I slept for two hours today. I never nap. I have never before in my life napped, except in the car. But I’ve just been so tired that there’s no helping it, so I have to assume this is what my body wants. My cat Minerva is doing her best to assist, mainly by fwumping her grande dame voluptuousness down on me so I lose all willpower to rise. And I’m having fever dreams (that would make a surreal list).
Anyway, onto earrings. This is a quick and mostly visual list I put together. The best thing about earrings is that my ears aren’t pierced- or haven’t been for at least a decade. I got them pierced with my most most most beloved cousin Megan when we were tiny girls who stilled could bathe in a cooler together. But after an infection (I think in my left) I let mine close. Letting my holes close was one of the best decisions I’ve made in life- okay, that’s overstating it, but a good one- for many reasons. First, I have a
verging on the weird awesome and body-positive level of pride in my earlobes. They’re just like my Moms and her earlobes are divine. I wouldn’t want to change them (or mine) at all. That means no stretching. Also, I have a lot of hair. And it gets caught in everything. My cats mouth, chair joints, my mouth, other people’s mouthes- you get the idea. Can you imagine what would happen if I had earrings? I feel like at home point I would end up with gnarled dreads descending like pigtails from each earlobe. Like the earring would be that little flaw in the cave ceiling that causes the stalactite to form (so visual! I must be feverish!).
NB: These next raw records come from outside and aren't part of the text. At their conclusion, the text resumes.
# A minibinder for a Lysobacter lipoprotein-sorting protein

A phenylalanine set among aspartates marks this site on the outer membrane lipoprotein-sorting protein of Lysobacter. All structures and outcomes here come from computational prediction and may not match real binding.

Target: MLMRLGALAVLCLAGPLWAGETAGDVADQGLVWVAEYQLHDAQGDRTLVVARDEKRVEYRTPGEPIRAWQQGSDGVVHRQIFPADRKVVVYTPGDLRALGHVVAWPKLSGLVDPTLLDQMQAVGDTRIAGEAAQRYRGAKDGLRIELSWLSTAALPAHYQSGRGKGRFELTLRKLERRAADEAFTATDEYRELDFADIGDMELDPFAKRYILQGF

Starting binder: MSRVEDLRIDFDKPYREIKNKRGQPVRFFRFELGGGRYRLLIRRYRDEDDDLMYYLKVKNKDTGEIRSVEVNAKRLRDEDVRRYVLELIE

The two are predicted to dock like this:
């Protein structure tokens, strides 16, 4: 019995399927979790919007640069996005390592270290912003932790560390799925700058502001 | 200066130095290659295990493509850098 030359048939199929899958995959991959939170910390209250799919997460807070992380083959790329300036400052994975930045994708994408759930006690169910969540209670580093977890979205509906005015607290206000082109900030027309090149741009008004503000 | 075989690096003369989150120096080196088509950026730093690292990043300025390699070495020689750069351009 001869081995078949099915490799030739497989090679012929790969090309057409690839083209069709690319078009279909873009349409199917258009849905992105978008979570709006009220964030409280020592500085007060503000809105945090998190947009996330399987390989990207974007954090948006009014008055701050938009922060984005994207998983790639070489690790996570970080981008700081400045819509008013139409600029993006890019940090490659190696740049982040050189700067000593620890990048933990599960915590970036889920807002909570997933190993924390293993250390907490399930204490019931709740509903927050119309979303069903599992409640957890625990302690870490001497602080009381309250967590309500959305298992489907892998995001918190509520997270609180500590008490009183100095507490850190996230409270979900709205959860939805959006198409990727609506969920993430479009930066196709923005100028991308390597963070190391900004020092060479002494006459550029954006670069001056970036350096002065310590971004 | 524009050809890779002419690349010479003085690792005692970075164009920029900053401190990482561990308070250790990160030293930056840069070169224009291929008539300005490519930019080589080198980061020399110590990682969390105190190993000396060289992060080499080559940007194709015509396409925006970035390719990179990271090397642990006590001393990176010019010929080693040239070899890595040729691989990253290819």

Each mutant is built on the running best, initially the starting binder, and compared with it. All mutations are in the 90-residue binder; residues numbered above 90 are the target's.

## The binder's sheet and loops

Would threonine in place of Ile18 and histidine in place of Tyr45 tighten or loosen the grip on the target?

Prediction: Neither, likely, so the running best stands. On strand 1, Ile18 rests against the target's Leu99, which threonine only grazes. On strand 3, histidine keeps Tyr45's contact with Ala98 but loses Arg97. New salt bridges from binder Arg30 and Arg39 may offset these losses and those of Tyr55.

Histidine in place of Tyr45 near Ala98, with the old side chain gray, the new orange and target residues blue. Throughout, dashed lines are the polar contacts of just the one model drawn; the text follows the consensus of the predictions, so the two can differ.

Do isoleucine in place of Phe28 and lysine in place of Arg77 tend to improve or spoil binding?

Lastly, and maybe most importantly, when I look at earrings now I am pleasant removed from all (well, most, because I’m only human and sometimes I want a Vespa even though it’s the middle of winter in New England) feelings of want and acquisitiveness. Instead of lusting for expensive earrings I can sit back and admire them more as works of art, which is really nice. Things I can visually appreciate removed from my sense of how they would interact with my life. It’s much easier to see the beauty in things, in my experience, when those are your feelings, because your experience has been removed from the kind of painful feeling of vainly wanting. Instead of bittersweet, it’s just sweet.
It’s the feeling you get in art museums, surrounded by things beautiful to look at and think on, but that you would never consider hanging above your couch (or, even worse, your television). It’s the feeling I have with perfume and the feeling I hope I can reach soon in relation to clothes (and countless other things). It’s some kind of peace of mind.
So I hope you can join me in appreciating the following earrings for being beautiful and pretty and frivolous and desirable. Without the desire actually attached.
Dolce & Gabbana
Of Rare Origin
Oscar de la Renta
Okay the one exception for me? The lily pad earrings, which I would love to be able to afford for the best roommate ever, Lily (who does have pierced ears. And who, in my sickness, brought me a thing of Advil (of which I had none) and a white rose.) She knows what I need.
Also, another way for me to cruelly destroy My (and maybe your) earring equanimity and zen? You can still wear them as brooches. Want anew, my friends.